Atelier d'écriture créative, écriture partagée, en groupe, littérature, poésie, nouvelles, apprentissage techniques d'écriture,exemples de contrainte d'écriture

Le Scarabée

Episode 4

Episode 4

Laisser Milla et Maïa fut une décision très dure à prendre pour Simétra qui s’est beaucoup attachée à elles. Cependant elle sait qu’elle devait partir de ce monde qui n’est pas le leur. De plus elle est impatiente de retrouver Erina sa mère et La Grande Berthilde. Quand les deux jeunes filles se remettent de leur pâmoison la puissante odeur de la myrrhe et de la fleur d’oranger est toujours présente, mais une forte senteur de terre s’y ajoute et les surprend. Une chaleur sèche inhabituelle les entoure et les fait suffoquer. Artémis et Simétra se retrouvent dans une déconcertante pièce cubique étriquée. Un flambeau maintenu dans un trépied de bois éclaire les parois aux dessins troublants, hauts en couleurs et de toute beauté. Elles admirent des personnages singuliers dont certains ont des attitudes étranges, certains même portent des masques d’animaux.

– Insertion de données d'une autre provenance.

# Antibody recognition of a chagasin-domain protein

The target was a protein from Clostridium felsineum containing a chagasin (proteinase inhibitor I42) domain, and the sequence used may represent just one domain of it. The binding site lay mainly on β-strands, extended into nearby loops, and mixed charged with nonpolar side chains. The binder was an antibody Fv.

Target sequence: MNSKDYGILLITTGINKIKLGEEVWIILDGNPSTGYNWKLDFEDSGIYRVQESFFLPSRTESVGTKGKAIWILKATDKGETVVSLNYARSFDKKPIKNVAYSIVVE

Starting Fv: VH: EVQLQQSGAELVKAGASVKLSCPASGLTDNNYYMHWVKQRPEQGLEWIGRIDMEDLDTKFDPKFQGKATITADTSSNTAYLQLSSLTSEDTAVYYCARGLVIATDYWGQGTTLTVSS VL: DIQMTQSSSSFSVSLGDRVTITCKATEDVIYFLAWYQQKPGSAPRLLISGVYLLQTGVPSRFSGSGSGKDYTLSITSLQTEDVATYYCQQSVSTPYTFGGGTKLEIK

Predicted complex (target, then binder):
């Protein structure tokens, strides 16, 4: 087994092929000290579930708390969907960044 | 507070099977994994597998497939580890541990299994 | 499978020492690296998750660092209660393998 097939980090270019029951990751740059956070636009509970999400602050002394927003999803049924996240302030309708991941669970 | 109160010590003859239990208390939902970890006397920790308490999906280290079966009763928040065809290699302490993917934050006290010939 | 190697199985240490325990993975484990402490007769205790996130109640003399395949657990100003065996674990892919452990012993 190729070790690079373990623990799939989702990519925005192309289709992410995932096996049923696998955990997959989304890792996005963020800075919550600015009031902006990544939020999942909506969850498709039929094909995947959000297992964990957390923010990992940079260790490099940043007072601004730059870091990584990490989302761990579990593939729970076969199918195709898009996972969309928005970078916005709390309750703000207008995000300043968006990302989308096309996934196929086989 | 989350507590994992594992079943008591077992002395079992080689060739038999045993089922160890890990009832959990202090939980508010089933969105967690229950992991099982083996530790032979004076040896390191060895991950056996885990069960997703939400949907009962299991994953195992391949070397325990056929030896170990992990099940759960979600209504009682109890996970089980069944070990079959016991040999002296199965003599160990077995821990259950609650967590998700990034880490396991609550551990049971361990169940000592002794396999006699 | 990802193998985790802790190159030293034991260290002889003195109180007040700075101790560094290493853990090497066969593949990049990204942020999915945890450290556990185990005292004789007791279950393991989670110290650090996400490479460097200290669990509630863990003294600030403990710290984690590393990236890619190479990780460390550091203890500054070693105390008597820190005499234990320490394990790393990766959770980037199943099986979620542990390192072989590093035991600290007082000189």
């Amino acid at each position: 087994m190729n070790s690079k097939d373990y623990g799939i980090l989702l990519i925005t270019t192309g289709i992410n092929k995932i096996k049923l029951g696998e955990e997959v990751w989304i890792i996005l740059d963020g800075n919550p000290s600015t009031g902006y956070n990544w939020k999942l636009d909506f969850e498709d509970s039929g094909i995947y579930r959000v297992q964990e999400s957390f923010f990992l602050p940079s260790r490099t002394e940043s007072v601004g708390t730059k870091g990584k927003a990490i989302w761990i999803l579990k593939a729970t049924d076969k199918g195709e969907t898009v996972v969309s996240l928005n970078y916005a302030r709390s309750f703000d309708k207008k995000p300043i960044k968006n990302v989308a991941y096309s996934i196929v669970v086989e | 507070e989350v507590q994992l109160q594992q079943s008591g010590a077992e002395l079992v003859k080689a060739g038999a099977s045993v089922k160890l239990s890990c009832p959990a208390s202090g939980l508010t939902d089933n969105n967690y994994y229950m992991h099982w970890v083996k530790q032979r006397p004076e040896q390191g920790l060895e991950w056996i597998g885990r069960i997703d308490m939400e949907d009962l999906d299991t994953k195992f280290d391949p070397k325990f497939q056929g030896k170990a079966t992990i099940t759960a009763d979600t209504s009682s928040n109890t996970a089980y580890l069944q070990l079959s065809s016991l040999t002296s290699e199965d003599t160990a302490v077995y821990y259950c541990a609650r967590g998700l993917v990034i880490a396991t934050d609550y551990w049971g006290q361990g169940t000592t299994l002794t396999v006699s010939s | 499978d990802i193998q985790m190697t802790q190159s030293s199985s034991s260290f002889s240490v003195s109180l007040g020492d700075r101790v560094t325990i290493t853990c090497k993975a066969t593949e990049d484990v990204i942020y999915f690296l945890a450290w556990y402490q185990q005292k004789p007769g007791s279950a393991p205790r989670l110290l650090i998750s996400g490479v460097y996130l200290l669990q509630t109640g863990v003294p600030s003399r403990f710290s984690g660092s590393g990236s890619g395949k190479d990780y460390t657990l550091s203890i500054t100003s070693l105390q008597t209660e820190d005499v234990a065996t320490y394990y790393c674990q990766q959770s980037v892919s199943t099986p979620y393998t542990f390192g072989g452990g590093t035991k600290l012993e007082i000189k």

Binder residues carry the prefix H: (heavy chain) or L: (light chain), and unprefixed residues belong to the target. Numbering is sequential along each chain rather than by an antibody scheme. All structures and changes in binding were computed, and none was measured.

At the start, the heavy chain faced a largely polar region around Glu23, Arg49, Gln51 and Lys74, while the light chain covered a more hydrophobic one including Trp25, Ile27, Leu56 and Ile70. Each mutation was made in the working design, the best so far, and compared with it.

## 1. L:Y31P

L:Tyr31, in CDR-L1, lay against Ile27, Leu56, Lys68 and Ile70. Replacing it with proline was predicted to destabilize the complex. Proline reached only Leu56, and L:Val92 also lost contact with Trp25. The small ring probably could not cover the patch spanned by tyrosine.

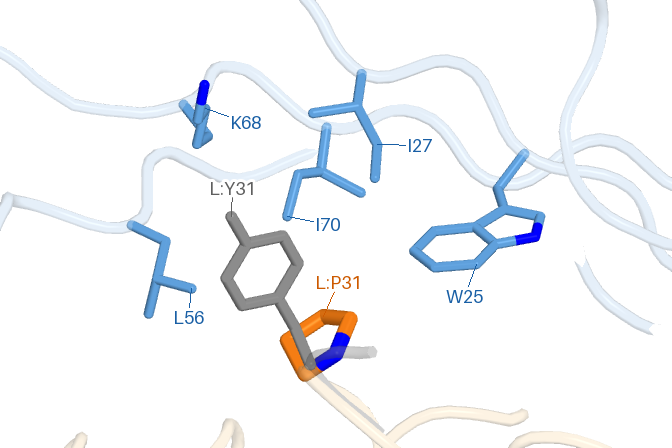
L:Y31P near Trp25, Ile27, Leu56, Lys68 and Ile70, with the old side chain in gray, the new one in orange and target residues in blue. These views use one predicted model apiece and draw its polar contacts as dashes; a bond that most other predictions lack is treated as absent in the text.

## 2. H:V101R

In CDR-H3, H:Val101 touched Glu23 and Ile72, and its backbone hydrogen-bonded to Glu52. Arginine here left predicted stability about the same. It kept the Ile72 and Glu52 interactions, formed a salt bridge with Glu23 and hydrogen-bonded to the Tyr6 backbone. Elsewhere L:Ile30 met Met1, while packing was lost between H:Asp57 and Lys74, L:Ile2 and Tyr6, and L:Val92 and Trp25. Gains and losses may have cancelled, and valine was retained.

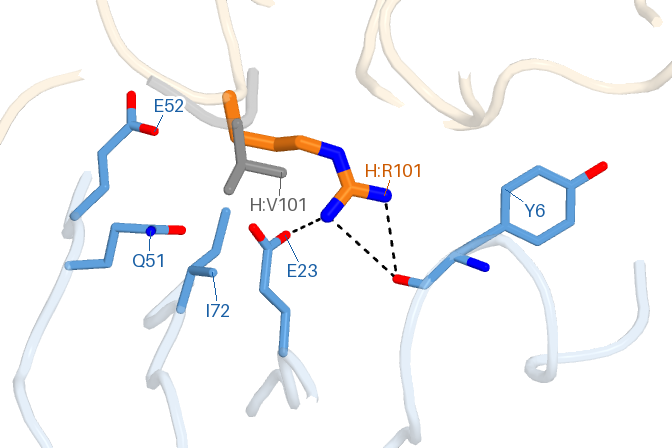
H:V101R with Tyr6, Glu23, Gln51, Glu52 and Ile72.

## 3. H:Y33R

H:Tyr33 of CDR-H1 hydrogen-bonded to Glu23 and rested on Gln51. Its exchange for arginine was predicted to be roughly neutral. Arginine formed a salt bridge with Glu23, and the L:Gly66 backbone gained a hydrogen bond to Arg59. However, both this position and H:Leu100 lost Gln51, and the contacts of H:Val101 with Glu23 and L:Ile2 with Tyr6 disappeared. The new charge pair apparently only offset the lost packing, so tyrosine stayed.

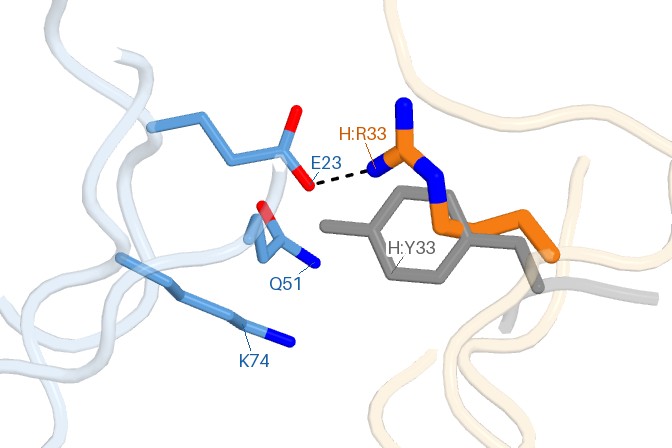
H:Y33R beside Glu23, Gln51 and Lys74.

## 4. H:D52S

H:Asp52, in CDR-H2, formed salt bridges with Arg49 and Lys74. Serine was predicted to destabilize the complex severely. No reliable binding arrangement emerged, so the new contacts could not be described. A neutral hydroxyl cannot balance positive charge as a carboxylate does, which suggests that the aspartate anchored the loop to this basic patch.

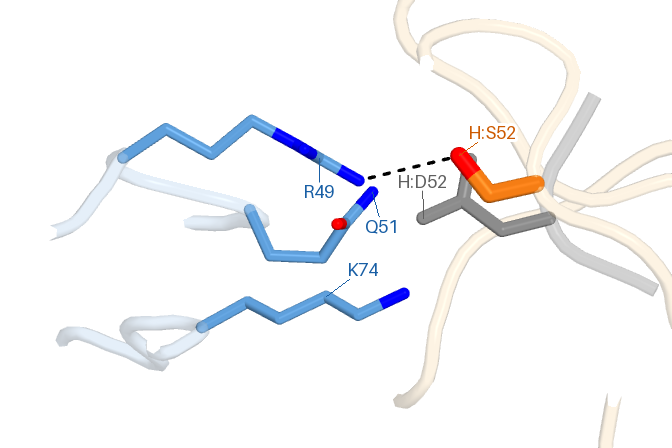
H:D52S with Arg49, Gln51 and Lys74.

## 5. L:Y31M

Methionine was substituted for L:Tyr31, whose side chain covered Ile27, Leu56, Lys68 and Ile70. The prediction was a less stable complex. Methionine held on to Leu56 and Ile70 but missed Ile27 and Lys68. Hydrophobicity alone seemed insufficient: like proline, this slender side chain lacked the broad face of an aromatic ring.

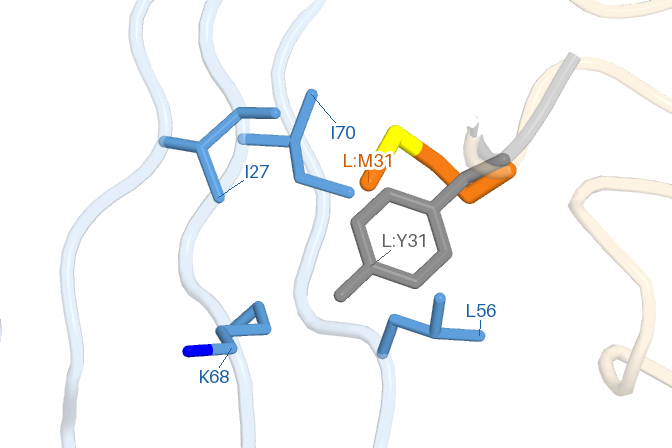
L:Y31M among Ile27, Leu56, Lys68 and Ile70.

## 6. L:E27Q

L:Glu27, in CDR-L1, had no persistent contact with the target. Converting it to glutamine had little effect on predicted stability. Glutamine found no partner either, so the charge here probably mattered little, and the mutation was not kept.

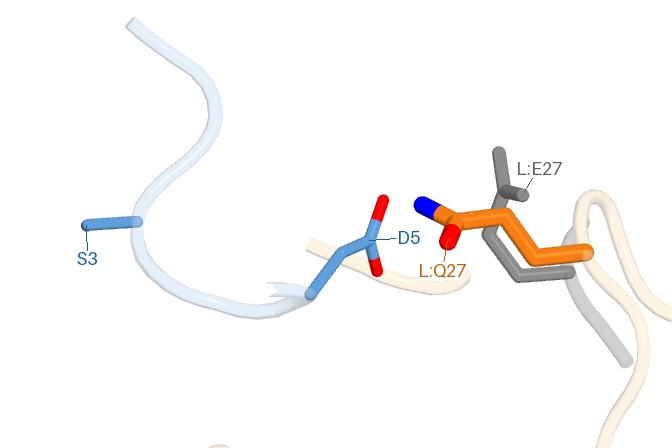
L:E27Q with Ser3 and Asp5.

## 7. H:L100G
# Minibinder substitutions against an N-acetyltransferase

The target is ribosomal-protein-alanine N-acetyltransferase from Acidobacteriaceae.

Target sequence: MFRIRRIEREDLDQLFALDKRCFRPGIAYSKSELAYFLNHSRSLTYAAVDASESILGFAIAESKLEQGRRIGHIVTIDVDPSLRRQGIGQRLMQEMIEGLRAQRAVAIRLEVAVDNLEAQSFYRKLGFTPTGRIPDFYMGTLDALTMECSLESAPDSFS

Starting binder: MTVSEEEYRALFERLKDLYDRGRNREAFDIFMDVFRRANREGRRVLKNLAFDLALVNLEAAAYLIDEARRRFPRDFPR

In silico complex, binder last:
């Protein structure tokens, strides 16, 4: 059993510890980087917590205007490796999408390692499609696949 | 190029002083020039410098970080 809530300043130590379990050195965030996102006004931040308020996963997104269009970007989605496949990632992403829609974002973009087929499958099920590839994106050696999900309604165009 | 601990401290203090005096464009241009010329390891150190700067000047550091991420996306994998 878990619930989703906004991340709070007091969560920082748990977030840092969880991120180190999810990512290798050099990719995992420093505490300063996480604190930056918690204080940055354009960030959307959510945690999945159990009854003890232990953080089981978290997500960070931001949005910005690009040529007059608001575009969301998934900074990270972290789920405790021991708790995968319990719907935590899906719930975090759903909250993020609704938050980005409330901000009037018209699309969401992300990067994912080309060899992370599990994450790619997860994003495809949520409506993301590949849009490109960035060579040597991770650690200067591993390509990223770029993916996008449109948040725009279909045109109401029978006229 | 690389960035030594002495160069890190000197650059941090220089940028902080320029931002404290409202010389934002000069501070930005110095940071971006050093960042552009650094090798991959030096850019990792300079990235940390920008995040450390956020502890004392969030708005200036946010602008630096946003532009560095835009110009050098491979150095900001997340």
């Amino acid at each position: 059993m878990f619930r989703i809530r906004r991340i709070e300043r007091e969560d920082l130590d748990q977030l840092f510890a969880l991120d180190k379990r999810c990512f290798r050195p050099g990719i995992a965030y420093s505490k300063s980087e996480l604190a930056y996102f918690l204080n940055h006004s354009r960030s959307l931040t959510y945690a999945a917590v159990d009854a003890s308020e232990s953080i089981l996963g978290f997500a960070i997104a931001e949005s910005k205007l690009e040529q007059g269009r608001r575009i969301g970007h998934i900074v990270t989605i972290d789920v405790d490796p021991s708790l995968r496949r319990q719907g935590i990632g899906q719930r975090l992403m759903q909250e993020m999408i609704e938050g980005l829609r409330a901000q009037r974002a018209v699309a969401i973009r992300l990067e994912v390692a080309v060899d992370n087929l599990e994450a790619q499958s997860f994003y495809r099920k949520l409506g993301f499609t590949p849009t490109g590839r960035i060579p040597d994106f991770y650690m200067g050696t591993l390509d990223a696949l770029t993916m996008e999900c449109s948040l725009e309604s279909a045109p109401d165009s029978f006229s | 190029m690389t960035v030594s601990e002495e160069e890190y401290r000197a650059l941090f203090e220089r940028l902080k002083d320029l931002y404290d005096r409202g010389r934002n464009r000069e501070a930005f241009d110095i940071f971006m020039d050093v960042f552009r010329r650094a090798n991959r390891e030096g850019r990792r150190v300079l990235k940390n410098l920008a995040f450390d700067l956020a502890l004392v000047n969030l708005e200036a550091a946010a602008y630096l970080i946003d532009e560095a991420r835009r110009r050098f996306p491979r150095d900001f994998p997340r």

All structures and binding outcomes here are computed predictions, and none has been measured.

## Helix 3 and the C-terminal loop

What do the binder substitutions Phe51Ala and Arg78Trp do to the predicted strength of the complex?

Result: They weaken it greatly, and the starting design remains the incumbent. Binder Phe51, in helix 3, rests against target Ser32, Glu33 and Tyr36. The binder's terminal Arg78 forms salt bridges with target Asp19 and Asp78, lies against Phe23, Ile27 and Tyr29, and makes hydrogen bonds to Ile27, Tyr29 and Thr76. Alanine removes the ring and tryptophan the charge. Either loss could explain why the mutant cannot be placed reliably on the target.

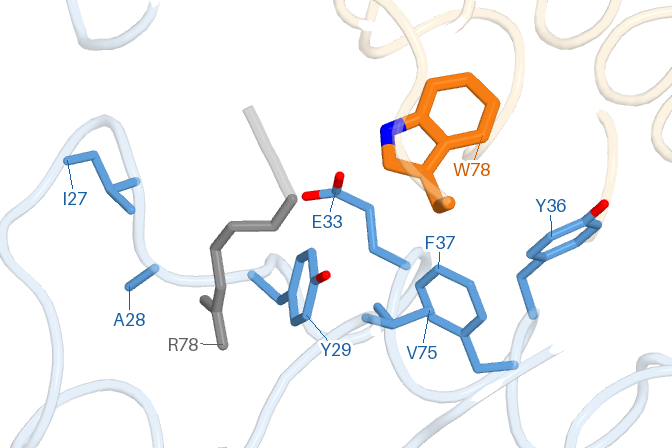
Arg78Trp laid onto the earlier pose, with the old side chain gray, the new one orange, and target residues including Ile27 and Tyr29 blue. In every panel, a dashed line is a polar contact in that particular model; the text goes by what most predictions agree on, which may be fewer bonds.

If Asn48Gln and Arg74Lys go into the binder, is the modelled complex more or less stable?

Une multitude de signes gravés dans la pierre entourent ces êtres comme pour raconter leur histoire. Soudain elles sursautent, une voix derrière elles les apostrophe :

-    Enfin, vous voilà… vous êtes revenues… Mais qui êtes-vous ?

Surprises, elles se retournent. Les deux jeunes femmes découvrent devant elles un individu au crâne rasé, aux yeux maquillés et portant des vêtements insolites. Une longue tunique blanche, en tissu translucide, à une seule bretelle et une peau de bête tachetée l’habillent. Cette dernière le ceint de l’épaule droite au flanc gauche où elle pend jusqu’à mi-jambe. Le tout est maintenu à la taille par une riche ceinture de cuir brodée d’or et de pierres multicolores. Une large manchette d’or garnie de pierres bleues entoure son poignet gauche et un collier de pierres bleues, vertes et rouges avec un lézard en pendentif flotte à son cou fripé. A ses pieds de simples sandales de bois ; elles claquent sur le sol quand il s’approche d’elles.

-    Qui êtes-vous ? Vous n’êtes pas Berthilde, ni Erina… 

-  Berthilde ? Erina ? Vous les connaissez ? Qui êtes-vous ? Vous parlez notre langue ? Questionne Artémis.

-    Vous ne m’avez pas répondu ? Comment osez-vous m’interrompre… Ignorez-vous qui je suis… Impertinentes !  Reprend-il contrarié.

-    Pfeu… Vous entendez et jacassez notre parler ? Pourtant vous ne…

-   Erina et Berthilde m’ont appris leur dialecte. Comment êtes-vous arrivées ici ? Vont-elles vous rejoindre ? Qui êtes-vous ?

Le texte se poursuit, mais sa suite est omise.